While I am still in the process of figuring out the right treatment plan for me, I am finding that therapy, meditation, practicing self-love, my animals, music, and an amazing support system are helping me rebuild my life and remember who I used to be. I don’t have to suffer in silence any longer, no one should have to. The more we speak out about mental illness, the more accepting and educated society will become, and the stigma surrounding it will slowly crumble away.
The truth is, mental illness can look like the student in school that works hard to maintain good grades and has many friends. It can be your co-worker that always has a kind smile on their face. It can be a friend, a family member. It does not discriminate, but there is always hope. If I could go back and talk to myself during the depths of my depression, or if I could talk to anyone that is currently suffering from depression or anxiety, I would tell them this: You are worthy beyond belief. You are an exceptional being full of love and joy. You are not your past or your mistakes. While our past shapes us into who we are today, we do not live there anymore. You are not the self-limiting beliefs that you make up about yourself, and you are certainly not the beliefs or judgments that others say about you.
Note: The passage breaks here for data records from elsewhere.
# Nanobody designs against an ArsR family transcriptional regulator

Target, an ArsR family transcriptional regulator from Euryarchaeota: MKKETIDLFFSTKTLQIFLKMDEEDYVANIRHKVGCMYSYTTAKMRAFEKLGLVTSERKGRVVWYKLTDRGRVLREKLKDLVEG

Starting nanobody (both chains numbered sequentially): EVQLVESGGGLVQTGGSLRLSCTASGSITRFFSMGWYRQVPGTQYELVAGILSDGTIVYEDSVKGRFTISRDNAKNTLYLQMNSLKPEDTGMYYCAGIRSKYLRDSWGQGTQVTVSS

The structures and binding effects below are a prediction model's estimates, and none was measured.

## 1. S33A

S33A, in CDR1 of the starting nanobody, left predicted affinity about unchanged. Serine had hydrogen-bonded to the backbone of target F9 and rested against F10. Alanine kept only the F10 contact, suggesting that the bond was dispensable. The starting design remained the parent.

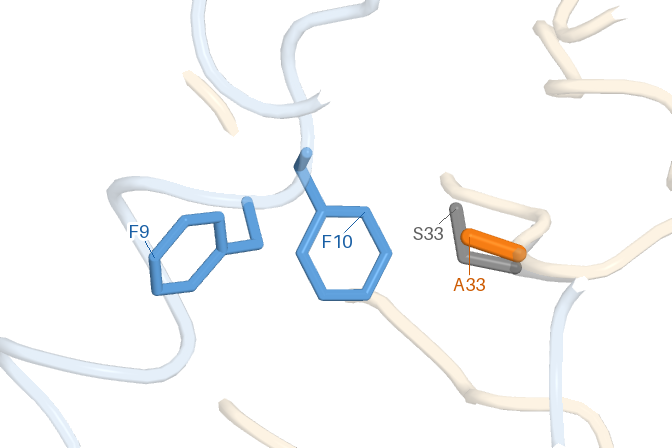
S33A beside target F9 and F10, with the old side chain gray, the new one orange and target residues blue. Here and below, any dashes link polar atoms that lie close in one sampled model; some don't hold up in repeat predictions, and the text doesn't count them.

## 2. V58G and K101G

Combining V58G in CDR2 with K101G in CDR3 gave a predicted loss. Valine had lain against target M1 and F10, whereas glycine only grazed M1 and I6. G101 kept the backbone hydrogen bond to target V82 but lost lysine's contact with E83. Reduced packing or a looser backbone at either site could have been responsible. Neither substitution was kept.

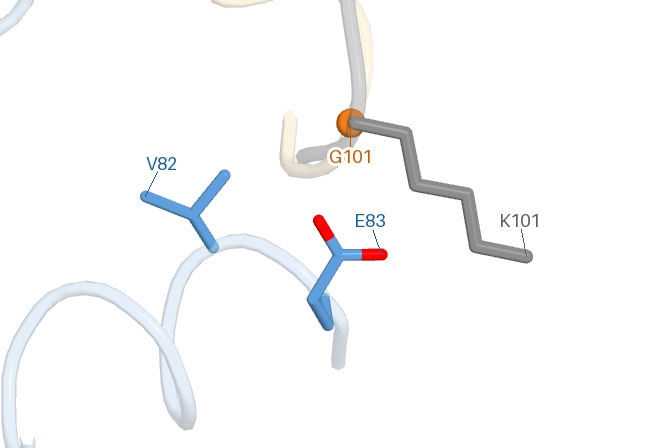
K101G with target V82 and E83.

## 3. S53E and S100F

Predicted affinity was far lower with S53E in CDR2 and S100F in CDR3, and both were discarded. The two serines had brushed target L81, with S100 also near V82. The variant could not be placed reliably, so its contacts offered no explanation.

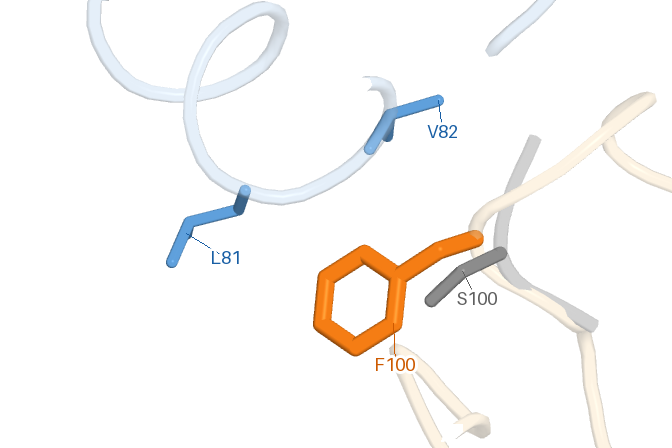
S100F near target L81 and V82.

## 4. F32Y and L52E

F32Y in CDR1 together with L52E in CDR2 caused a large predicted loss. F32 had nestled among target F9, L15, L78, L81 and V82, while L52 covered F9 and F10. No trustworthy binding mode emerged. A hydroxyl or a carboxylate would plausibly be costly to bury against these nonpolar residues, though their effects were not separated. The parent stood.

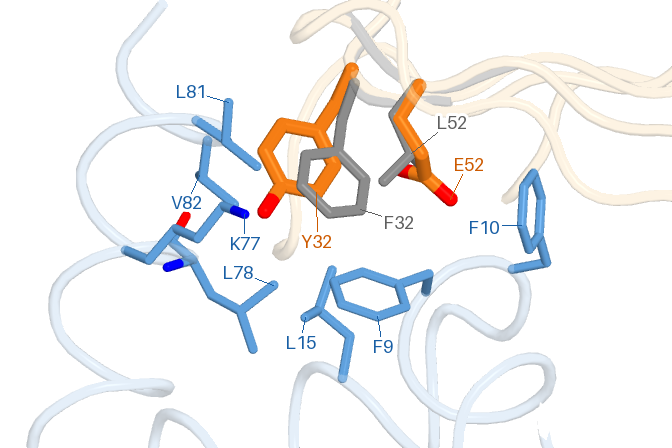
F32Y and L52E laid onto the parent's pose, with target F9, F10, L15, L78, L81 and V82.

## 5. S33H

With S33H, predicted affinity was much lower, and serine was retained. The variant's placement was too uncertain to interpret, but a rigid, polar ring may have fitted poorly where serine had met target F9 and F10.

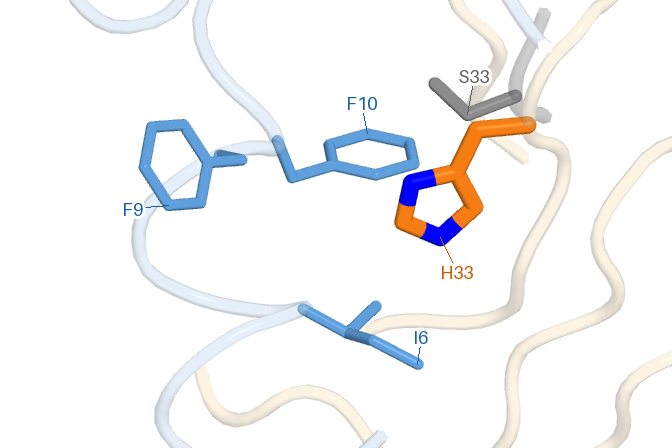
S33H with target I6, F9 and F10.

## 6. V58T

Be gentle and kind to yourself, because the greatest gift you can give to others is to love yourself. I know the road seems long and the darkness is all-encompassing, but keep going. There is no shame in mental illness. I see you, and I am here for you. I will fight this battle beside you and never let you give up.
As time passes, I am learning that caring for my mental health will be something that I have to work on every single day, but I am mindful that it does not have to define me. I do not have to live in the darkness of my closet anymore. If I want people to get to know me, then I want them to know all of me, because this is who I am. I am anxious, I am fearful, I worry constantly, I am introverted and tend to keep to myself, I suffer from depression and anxiety. But I am also powerful, I am creative, I am a good listener, I am kind, I am fun, I am courageous, and so are you. I find peace in the knowledge that in each new moment I can define who I am. I can define my life, and today I choose joy.